Wall of Shame The Bailout Plan
Written by A Forex View From Afar on Thursday, September 25, 2008The bailout plan is the hottest topic around, let us examine some of the plan’s unique characteristics:
• The plan will require a blank check with $700 billion on it, minimum
• Although the plan is just steps away from being voted, no one can say for sure what it does or how it will be implemented
• The agency in charge of supervising the plan is still unknown.
• The plan presumes the toxic debt will be taken from banks’ balance sheets. It’s still not sure how it will be priced
• Toxic debt = packages of mortgage loans which are in a default phase. Most securities had been downgraded from investment grade to junk. This looks more like investors trying to scrap them, rather than the liquidity crisis that the Treasury claims.
• If the bad debt gets overpriced U.S. taxpayers will support the losses.
• If the bad debt is under-priced or priced at the current market value, it will not help the institutions who may as well offset it at fair value now. Banks can simply write down the bed debt and the same effect will emerge.
• The main reason behind the sub-prime crisis was the high default rates among homeowners and falling house prices. Injecting huge amount of cash into the financial system will not reduce mortgage rates, nor help interbank liquidity that impacts the taxpayer who is back-stopping the package. This looks like trying to cure the symptoms rather than the disease.
• Mr. Paulson is asking for full immunity when implementing the bailouts. To some, this says a lot, and to most it says it all. This smells.
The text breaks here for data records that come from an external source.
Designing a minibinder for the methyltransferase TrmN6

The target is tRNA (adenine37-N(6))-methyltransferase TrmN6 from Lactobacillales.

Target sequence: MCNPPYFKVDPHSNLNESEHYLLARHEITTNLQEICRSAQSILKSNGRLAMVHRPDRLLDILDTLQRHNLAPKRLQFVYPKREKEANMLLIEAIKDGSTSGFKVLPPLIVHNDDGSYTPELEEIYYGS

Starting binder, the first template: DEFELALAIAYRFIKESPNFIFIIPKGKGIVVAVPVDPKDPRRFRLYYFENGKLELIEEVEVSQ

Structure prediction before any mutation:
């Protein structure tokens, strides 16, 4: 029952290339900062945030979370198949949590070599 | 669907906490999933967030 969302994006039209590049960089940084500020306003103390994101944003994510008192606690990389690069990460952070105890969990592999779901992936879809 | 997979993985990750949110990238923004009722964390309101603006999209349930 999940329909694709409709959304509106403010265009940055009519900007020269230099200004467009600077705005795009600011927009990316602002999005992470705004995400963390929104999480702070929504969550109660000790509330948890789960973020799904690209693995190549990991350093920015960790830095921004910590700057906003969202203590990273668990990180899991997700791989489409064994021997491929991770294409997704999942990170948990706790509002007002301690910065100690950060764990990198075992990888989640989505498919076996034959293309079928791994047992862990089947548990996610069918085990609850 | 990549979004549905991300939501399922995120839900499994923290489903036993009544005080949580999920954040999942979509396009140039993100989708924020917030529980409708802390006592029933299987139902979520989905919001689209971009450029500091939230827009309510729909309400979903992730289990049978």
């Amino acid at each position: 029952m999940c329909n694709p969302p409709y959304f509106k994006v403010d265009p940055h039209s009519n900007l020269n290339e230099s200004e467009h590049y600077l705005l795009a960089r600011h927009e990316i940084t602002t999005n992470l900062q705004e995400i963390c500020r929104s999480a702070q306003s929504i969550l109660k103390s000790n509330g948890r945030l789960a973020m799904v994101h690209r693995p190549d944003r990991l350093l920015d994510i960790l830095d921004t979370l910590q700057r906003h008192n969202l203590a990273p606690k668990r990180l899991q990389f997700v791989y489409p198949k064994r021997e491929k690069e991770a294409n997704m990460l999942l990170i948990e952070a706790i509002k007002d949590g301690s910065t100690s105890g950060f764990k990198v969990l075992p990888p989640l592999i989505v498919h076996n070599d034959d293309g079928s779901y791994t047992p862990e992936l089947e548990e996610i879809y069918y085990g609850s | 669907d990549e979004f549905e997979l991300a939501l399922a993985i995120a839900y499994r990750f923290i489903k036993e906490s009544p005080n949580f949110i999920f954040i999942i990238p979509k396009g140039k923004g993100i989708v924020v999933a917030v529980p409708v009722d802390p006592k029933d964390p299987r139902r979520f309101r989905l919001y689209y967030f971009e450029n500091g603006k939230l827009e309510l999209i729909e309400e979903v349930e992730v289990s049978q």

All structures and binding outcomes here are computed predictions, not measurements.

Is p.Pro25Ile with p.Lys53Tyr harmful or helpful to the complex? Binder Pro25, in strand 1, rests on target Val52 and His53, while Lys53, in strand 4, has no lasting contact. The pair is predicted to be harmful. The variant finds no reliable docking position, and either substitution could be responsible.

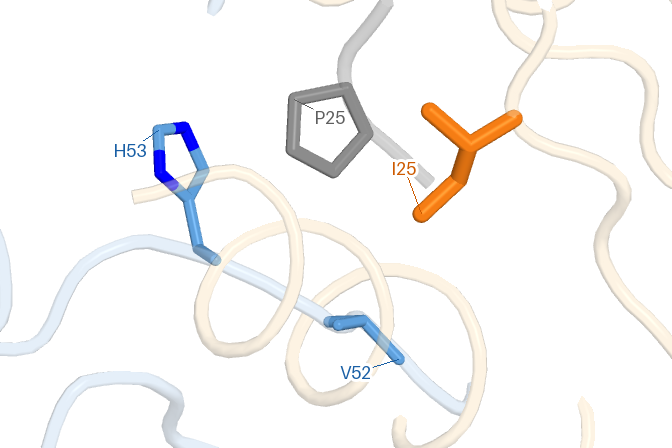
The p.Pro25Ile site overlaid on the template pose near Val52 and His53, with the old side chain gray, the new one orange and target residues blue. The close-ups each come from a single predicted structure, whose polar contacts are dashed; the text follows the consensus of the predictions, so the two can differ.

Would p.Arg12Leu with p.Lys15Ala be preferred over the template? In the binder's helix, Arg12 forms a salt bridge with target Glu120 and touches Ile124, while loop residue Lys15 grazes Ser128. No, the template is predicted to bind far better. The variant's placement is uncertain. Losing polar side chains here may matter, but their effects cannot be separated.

• The plan has alternative names too: “The Swedish Solution”, “The Hanky Dumpty sat on the Wall (Street)”, “Bail-me-out Mae”
• The plan has no provision for financial officers of the failing business models to re-pay into the $700B any of the bonus checks issued since June 2007 downgrades of toxic debt, that is something maybe to consider. Check issued to “The U.S. Taxpayer” will start to cover things by all of those courageous enough to do the right thing and balance the investor’s book a little. The taxpayer foots the damage bill, as well as having their own investments stripped bare. The market’s job is to take the maximum amount of money from the maximum amount of people in the minimum amount of time. Well done on getting that done, but this really is turning into a Hall of Shame.